A diverse coalition of US-based organizations is organizing an alternative to the OAS summit, shedding light on inequality and imperialism

April 13, 2022 by Peoples Dispatch

US-based organizations and mass movements are joining together to build a People’s Summit in opposition to the OAS-organized Summit of the Americas. The People’s Summit is set to take place for three days on June 8, 9, and 10, in Los Angeles, in the same city as the Summit of the Americas. As described by the organizers of the People’s Summit, “We will be hosting three days of workshops, panels, cultural performances and mobilizations, concurrent with the Summit of the Americas to create a space and opportunity to discuss these dire needs of our region.”

The Summit of the Americas is organized by the heavily US-influenced Organization of American States (OAS), this year to be hosted within the US itself for the first time since 1994 when it was held in Miami. The theme of the summit is “Building a Sustainable, Resilient, and Equitable Future”. Together with Los Angeles Mayor Eric Garcetti and California Governor Gavin Newsom, Biden plans to highlight their shared commitment to “shared commitment to economic prosperity, security, human rights, and dignity.”

People’s movements in the United States have pointed out the hypocrisy in this goal. “Prosperity for who?” writes the organizers of the People’s Summit. “LA has some of the starkest income inequality in the nation with billionaires living just within blocks from homeless encampments amidst the rising housing crisis. Working people in LA and across the country know that the U.S. government has absolutely failed us, especially during a pandemic where we saw workers’ lives sacrificed for the sake of profits.”

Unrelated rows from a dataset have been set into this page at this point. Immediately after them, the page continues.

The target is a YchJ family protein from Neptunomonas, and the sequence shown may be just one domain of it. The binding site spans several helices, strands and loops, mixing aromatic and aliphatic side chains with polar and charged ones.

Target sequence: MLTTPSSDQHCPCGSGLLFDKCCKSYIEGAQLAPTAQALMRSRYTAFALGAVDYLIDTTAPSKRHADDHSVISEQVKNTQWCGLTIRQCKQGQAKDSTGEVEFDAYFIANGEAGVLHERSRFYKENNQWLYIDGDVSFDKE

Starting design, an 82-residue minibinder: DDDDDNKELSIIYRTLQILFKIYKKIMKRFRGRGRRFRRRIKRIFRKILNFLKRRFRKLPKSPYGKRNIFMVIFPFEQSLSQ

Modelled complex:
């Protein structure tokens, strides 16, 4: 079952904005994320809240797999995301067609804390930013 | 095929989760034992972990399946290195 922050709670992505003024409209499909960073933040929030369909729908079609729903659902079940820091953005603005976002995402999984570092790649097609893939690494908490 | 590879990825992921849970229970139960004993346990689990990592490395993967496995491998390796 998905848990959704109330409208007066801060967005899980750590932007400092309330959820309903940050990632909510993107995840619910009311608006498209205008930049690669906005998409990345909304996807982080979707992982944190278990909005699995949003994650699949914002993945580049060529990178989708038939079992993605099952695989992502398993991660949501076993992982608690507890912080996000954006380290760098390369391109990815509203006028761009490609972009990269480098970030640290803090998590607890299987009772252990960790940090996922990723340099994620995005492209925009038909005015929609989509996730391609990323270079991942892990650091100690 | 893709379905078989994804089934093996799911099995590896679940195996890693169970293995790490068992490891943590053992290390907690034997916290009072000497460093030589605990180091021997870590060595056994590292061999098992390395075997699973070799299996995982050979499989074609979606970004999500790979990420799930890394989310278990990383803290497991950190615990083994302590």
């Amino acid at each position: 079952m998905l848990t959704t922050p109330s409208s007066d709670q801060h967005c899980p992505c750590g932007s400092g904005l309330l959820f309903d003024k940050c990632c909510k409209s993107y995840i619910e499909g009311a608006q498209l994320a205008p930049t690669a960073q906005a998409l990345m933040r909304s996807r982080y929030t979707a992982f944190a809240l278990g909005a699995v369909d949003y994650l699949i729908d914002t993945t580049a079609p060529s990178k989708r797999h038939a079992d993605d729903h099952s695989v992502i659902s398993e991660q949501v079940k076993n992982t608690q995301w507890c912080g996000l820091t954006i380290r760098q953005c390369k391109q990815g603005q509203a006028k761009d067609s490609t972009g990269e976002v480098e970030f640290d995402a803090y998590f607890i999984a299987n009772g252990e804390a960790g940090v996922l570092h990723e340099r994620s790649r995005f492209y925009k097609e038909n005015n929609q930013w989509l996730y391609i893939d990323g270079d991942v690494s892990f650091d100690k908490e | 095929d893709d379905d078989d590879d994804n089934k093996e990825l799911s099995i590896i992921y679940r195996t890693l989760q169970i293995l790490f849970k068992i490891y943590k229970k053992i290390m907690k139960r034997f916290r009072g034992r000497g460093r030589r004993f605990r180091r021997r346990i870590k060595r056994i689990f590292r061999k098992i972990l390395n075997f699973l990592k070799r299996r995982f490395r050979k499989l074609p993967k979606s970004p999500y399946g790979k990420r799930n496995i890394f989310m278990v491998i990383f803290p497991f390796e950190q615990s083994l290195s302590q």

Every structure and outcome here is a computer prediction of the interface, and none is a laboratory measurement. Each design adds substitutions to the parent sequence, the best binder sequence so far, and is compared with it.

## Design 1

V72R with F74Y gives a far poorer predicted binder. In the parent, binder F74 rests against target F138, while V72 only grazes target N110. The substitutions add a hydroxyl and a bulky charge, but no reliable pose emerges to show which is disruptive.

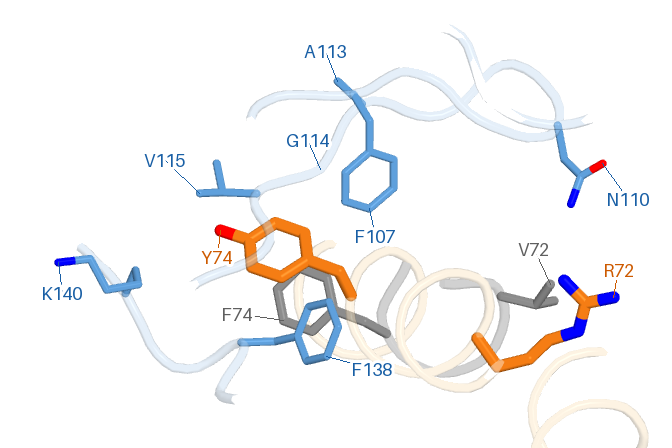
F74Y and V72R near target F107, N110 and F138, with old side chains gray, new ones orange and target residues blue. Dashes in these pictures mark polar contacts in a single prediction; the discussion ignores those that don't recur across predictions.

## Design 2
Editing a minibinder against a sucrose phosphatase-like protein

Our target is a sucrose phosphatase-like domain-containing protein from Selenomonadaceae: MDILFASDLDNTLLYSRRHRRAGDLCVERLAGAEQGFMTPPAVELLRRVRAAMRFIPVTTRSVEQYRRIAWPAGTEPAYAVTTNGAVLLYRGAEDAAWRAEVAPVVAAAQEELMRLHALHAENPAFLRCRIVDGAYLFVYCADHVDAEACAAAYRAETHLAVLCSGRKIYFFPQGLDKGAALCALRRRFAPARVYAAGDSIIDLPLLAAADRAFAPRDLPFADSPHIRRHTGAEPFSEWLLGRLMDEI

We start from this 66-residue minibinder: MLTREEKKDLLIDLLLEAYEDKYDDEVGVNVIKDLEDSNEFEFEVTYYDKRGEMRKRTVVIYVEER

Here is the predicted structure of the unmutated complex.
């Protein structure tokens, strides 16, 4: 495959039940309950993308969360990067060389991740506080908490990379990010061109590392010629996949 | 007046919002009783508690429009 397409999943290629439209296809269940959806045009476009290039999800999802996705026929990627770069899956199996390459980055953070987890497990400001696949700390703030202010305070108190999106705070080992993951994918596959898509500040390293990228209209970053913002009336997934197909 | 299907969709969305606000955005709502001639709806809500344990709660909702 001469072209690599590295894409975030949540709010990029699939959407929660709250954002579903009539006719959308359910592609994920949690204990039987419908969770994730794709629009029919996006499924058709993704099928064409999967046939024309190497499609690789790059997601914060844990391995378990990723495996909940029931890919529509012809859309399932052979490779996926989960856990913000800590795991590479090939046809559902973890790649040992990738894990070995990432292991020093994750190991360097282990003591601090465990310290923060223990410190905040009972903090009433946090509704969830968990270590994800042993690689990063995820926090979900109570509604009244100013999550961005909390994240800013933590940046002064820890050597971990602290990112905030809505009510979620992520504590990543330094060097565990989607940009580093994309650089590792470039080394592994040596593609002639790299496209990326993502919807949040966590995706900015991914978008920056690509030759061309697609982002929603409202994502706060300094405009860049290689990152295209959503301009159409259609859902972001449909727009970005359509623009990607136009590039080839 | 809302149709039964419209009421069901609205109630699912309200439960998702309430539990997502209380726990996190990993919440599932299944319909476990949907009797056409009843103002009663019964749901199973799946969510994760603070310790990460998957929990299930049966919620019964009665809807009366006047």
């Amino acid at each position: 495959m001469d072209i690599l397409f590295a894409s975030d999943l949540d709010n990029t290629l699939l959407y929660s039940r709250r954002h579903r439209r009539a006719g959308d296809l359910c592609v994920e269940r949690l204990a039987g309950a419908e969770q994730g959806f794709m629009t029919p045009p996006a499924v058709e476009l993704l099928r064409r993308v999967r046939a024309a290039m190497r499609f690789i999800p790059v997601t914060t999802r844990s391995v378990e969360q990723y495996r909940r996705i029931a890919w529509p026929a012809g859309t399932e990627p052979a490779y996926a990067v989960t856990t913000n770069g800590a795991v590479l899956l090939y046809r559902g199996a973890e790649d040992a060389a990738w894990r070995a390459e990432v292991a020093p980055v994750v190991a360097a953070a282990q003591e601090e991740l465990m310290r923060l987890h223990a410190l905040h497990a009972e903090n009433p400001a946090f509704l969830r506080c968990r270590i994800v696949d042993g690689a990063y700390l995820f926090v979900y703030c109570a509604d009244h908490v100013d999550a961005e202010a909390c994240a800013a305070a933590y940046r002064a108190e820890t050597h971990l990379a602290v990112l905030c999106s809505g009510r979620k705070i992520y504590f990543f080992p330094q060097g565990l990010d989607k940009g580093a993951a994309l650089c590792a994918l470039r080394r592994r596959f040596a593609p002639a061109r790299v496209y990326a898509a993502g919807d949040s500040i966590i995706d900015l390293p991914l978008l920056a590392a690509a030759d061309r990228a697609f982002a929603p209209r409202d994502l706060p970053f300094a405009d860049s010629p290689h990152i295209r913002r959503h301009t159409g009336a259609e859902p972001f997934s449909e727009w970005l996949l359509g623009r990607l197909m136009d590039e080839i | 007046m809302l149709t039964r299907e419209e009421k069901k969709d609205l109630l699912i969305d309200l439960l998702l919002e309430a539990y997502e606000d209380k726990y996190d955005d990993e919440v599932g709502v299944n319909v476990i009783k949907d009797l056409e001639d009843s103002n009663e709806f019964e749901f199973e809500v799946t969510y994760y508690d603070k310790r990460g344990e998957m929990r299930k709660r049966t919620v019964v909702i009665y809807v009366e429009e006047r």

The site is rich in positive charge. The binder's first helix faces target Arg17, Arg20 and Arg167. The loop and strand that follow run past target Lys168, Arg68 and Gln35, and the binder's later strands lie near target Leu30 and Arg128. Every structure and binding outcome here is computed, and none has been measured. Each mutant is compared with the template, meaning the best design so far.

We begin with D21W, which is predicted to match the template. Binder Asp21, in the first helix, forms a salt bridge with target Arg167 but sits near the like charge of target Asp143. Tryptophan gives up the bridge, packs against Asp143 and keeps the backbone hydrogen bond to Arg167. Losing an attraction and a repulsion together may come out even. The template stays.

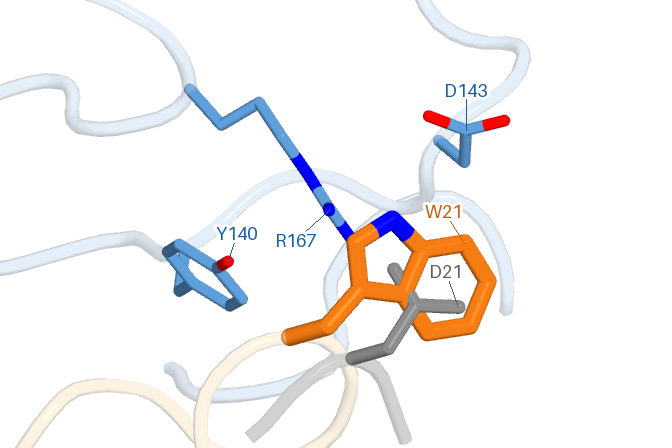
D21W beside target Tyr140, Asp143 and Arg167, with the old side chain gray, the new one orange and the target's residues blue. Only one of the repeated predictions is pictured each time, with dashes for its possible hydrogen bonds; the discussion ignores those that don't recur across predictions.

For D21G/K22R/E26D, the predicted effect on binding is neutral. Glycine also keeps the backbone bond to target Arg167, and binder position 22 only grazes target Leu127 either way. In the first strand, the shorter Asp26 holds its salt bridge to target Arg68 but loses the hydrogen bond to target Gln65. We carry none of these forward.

The White House has put forth lofty goals for the Summit of the Americas, which often contradict US government action. An important example is the question of global vaccine apartheid. According to a senior Biden administration official, “the first priority for the summit is, of course, combatting the COVID-19 pandemic, but also health systems and health security. So we’ve had a very active vaccination campaign in Latin America and the Caribbean beyond vaccine donations, making sure that we are, you know, supporting manufacturing and production capability in the region to prepare for future pandemics.” 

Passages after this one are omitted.